3.         « Borne de terrain »

[46]        Les Bénéficiaires se plaignent que l'une des « bornes » de leur terrain est disparue après l'exécution des travaux de stabilisation des fondations de leur résidence. À l'audience, ils ont témoigné à l'effet que le « repère » qui était placé, selon eux, à l'avant du côté ouest de leur résidence est disparu à l'époque contemporaine des travaux de réfection.

[47]        Bien que le Tribunal ait interrogé les Bénéficiaires à ce sujet à l'audience, ceux-ci étaient incapables de préciser s'il s'agissait véritablement d'une « borne » ou simplement d'un « repère » placé par un arpenteur-géomètre. Des photos ont été transmises au Tribunal après l'audience. De la même façon, il n'est pas possible pour le Tribunal d'identifier s'il s'agit d'une « borne » ou tout simplement d'un « repère » qui serait disparu. Bien que le Tribunal ne mette pas en doute la preuve faite à l'audience par les Bénéficiaires au sujet de la disparition de cette marque, il ne s'agit malheureusement pas d'un élément visé par le Plan de garantie. Ainsi, l'Administrateur n'est pas responsable du préjudice pouvant découler de la disparition de cette borne ou de ce repère. S'il y a responsabilité, celle-ci découle de l'exécution des travaux de l'entrepreneur mandaté pour exécuter les travaux correctifs. Par contre, l'arbitrage en l'instance ne peut être opposable à cet entrepreneur qui n'est pas partie en cause.

[48]        Ainsi, la demande d'arbitrage au sujet de cette « borne » ou de ce « repère » est rejetée.
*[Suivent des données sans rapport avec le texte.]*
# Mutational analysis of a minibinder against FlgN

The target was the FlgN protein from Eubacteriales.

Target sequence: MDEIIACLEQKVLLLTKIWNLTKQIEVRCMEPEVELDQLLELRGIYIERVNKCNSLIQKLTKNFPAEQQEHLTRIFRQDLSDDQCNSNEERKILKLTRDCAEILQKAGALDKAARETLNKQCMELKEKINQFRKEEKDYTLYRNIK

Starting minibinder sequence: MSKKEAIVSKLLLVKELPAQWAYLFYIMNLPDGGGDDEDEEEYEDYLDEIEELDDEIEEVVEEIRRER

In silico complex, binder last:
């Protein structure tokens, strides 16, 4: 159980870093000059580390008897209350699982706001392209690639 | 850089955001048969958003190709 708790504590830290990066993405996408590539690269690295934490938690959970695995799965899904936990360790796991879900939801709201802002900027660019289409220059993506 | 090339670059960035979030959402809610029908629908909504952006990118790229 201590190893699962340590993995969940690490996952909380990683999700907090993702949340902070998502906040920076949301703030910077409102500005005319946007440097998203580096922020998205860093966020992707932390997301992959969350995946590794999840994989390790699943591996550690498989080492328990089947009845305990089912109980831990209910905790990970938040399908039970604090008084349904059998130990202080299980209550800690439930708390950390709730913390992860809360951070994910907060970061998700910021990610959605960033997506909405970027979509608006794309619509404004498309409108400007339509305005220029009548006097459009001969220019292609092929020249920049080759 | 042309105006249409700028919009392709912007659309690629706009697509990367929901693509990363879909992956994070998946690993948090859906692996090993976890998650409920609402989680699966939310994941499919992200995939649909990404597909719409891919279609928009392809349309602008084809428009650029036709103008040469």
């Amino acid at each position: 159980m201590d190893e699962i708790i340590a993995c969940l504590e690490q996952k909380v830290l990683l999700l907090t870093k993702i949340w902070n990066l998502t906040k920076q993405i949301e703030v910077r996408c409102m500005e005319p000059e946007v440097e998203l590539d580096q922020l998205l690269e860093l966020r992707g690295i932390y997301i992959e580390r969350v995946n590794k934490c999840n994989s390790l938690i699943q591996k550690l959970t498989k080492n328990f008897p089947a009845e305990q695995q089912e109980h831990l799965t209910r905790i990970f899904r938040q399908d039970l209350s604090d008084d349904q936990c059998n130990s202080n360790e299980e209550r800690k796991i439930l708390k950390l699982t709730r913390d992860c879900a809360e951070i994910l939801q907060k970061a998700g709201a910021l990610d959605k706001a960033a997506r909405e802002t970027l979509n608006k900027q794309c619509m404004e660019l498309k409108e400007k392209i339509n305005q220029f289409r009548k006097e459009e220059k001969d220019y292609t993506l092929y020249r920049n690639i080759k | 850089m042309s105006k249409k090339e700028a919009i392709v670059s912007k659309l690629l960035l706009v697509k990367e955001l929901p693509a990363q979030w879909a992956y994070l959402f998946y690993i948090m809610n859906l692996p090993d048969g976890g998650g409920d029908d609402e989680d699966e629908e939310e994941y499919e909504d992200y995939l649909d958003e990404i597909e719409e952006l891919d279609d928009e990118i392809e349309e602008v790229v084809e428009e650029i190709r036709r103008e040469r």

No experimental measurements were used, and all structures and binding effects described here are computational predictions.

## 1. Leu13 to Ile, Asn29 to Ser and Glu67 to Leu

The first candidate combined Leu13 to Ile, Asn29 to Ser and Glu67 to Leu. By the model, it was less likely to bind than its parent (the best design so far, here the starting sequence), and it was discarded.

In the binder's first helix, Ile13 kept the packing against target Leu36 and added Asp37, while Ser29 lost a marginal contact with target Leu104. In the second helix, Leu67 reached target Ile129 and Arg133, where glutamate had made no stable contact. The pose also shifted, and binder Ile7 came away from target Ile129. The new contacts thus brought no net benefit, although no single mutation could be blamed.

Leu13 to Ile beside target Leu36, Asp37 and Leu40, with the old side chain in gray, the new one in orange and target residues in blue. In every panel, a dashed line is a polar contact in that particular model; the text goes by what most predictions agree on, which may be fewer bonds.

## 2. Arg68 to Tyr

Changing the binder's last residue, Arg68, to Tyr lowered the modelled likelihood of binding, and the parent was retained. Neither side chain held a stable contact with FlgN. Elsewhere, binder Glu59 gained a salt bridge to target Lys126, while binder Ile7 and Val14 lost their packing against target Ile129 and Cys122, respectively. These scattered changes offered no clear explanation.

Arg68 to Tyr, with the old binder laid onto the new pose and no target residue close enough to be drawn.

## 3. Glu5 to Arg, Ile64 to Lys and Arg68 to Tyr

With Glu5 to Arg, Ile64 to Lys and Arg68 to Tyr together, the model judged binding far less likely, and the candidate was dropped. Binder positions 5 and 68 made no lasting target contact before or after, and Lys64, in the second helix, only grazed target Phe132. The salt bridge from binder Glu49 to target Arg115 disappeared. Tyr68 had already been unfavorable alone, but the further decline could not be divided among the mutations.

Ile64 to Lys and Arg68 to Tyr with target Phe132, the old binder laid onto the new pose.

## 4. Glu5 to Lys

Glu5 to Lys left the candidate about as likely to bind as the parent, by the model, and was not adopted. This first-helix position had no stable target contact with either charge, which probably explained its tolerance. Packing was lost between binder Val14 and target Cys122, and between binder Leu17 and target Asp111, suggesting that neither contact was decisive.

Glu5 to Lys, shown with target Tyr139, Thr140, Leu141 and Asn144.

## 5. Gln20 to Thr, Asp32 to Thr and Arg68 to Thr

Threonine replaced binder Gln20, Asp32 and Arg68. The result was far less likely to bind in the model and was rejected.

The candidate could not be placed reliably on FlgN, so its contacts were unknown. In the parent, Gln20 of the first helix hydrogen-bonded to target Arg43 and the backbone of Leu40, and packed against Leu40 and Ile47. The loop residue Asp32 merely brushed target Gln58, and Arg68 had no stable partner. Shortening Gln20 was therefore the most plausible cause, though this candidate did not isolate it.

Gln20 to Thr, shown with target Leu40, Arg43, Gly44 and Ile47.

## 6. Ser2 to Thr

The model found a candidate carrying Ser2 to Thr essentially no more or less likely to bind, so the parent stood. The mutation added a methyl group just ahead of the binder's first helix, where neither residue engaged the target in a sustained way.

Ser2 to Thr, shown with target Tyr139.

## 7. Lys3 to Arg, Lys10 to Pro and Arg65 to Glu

4.         Suffisance des travaux de soutènement

[49]        À l'analyse de la décision de l'Administrateur du 30 juin 2009, force est de constater que les fondations de l'immeuble avaient déjà eu des comportements fort inquiétants. En fait, il y aurait eu apparition graduelle de manifestations liées au mouvement des fondations, après la construction. L'Entrepreneur aurait indiqué à l'Administrateur qu'il avait demandé, à l'époque de la construction, une opinion d'un laboratoire en sol ainsi que d'un ingénieur en structure pour la construction. Ce qui précède aurait amené l'Entrepreneur, selon ses dires, à prévoir un surdimensionnement des empattements de l'immeuble ainsi que l'ajout d'armature aux murs de fondation.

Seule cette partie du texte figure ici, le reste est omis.